== WORK TASK ==
Within the records below, reproduce without change the lines from the line that has "N52L and A57N" through the line that has "Q: What is the effect of R45Q and R75E?", and only those.

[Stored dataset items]
□ □ □ □ □ □ □

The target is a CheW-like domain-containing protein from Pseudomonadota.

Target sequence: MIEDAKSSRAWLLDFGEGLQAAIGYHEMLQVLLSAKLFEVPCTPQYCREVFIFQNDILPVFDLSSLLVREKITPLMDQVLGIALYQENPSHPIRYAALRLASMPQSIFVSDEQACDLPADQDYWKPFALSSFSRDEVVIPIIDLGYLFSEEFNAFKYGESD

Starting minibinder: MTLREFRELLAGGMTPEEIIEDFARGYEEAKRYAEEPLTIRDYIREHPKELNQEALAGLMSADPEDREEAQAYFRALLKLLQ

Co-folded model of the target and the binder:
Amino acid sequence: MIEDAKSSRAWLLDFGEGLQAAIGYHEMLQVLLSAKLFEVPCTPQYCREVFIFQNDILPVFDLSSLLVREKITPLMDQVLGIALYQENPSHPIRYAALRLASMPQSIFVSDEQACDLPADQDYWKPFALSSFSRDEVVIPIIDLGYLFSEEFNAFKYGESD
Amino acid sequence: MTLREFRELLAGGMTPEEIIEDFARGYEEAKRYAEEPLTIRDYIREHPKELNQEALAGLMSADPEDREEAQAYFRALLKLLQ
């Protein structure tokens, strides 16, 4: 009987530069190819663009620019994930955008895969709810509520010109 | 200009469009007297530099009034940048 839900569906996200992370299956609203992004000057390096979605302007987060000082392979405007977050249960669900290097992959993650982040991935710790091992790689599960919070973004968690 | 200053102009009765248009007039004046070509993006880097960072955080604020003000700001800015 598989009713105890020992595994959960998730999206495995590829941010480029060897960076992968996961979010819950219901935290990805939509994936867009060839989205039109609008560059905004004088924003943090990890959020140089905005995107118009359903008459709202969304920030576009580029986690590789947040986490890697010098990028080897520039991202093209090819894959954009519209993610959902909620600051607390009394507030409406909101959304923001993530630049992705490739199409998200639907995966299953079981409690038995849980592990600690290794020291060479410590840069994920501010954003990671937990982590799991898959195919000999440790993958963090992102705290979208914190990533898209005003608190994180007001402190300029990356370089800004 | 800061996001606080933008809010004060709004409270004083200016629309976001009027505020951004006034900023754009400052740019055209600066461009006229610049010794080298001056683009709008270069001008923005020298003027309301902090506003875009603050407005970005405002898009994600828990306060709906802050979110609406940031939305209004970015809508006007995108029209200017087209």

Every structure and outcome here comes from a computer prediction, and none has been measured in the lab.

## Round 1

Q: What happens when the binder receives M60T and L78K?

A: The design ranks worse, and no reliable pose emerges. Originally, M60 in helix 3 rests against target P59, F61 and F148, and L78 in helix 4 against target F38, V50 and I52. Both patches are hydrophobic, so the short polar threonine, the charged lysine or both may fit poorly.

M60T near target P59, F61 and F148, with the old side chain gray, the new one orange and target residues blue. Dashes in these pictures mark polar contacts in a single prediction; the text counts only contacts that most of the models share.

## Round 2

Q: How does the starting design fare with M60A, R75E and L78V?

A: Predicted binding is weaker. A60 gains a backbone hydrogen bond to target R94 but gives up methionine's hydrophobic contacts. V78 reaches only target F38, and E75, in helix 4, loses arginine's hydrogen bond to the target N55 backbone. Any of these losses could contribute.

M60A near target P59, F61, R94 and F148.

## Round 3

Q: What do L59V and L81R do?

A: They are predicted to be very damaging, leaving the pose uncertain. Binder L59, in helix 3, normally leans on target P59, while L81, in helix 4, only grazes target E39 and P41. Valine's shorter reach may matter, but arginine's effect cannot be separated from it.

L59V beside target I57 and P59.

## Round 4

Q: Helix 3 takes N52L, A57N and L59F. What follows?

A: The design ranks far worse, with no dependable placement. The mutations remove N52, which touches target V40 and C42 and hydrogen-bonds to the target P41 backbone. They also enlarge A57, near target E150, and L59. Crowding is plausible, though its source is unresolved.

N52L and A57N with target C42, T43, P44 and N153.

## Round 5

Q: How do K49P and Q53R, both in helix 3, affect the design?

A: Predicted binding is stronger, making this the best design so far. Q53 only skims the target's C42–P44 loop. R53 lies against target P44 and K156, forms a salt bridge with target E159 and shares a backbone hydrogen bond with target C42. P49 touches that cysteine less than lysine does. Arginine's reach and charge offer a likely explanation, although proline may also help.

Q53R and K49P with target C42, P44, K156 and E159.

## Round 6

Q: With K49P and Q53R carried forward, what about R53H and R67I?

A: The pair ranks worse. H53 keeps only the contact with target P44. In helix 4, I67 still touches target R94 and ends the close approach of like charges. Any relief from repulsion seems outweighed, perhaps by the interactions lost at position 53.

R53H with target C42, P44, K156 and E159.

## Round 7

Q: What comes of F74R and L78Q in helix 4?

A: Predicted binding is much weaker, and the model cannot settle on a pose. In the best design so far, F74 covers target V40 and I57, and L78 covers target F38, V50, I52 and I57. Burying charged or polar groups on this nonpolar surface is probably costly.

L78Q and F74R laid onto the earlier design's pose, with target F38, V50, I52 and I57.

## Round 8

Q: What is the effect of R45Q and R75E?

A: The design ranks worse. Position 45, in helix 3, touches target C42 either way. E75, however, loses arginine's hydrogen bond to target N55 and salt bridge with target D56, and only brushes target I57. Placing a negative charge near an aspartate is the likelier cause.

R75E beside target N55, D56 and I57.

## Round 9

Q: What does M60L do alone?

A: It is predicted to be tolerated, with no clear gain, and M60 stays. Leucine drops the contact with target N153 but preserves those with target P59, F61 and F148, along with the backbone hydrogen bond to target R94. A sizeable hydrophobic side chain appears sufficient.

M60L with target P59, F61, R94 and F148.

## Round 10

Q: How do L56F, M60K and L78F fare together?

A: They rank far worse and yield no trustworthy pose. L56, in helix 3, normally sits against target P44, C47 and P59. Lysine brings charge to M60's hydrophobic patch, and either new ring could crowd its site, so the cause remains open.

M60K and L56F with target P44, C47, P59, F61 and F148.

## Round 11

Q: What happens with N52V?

□ □ □ □ □ □ □

== OUTPUT ==
N52L and A57N with target C42, T43, P44 and N153.

## Round 5

Q: How do K49P and Q53R, both in helix 3, affect the design?

A: Predicted binding is stronger, making this the best design so far. Q53 only skims the target's C42–P44 loop. R53 lies against target P44 and K156, forms a salt bridge with target E159 and shares a backbone hydrogen bond with target C42. P49 touches that cysteine less than lysine does. Arginine's reach and charge offer a likely explanation, although proline may also help.

Q53R and K49P with target C42, P44, K156 and E159.

## Round 6

Q: With K49P and Q53R carried forward, what about R53H and R67I?

A: The pair ranks worse. H53 keeps only the contact with target P44. In helix 4, I67 still touches target R94 and ends the close approach of like charges. Any relief from repulsion seems outweighed, perhaps by the interactions lost at position 53.

R53H with target C42, P44, K156 and E159.

## Round 7

Q: What comes of F74R and L78Q in helix 4?

A: Predicted binding is much weaker, and the model cannot settle on a pose. In the best design so far, F74 covers target V40 and I57, and L78 covers target F38, V50, I52 and I57. Burying charged or polar groups on this nonpolar surface is probably costly.

L78Q and F74R laid onto the earlier design's pose, with target F38, V50, I52 and I57.

## Round 8

Q: What is the effect of R45Q and R75E?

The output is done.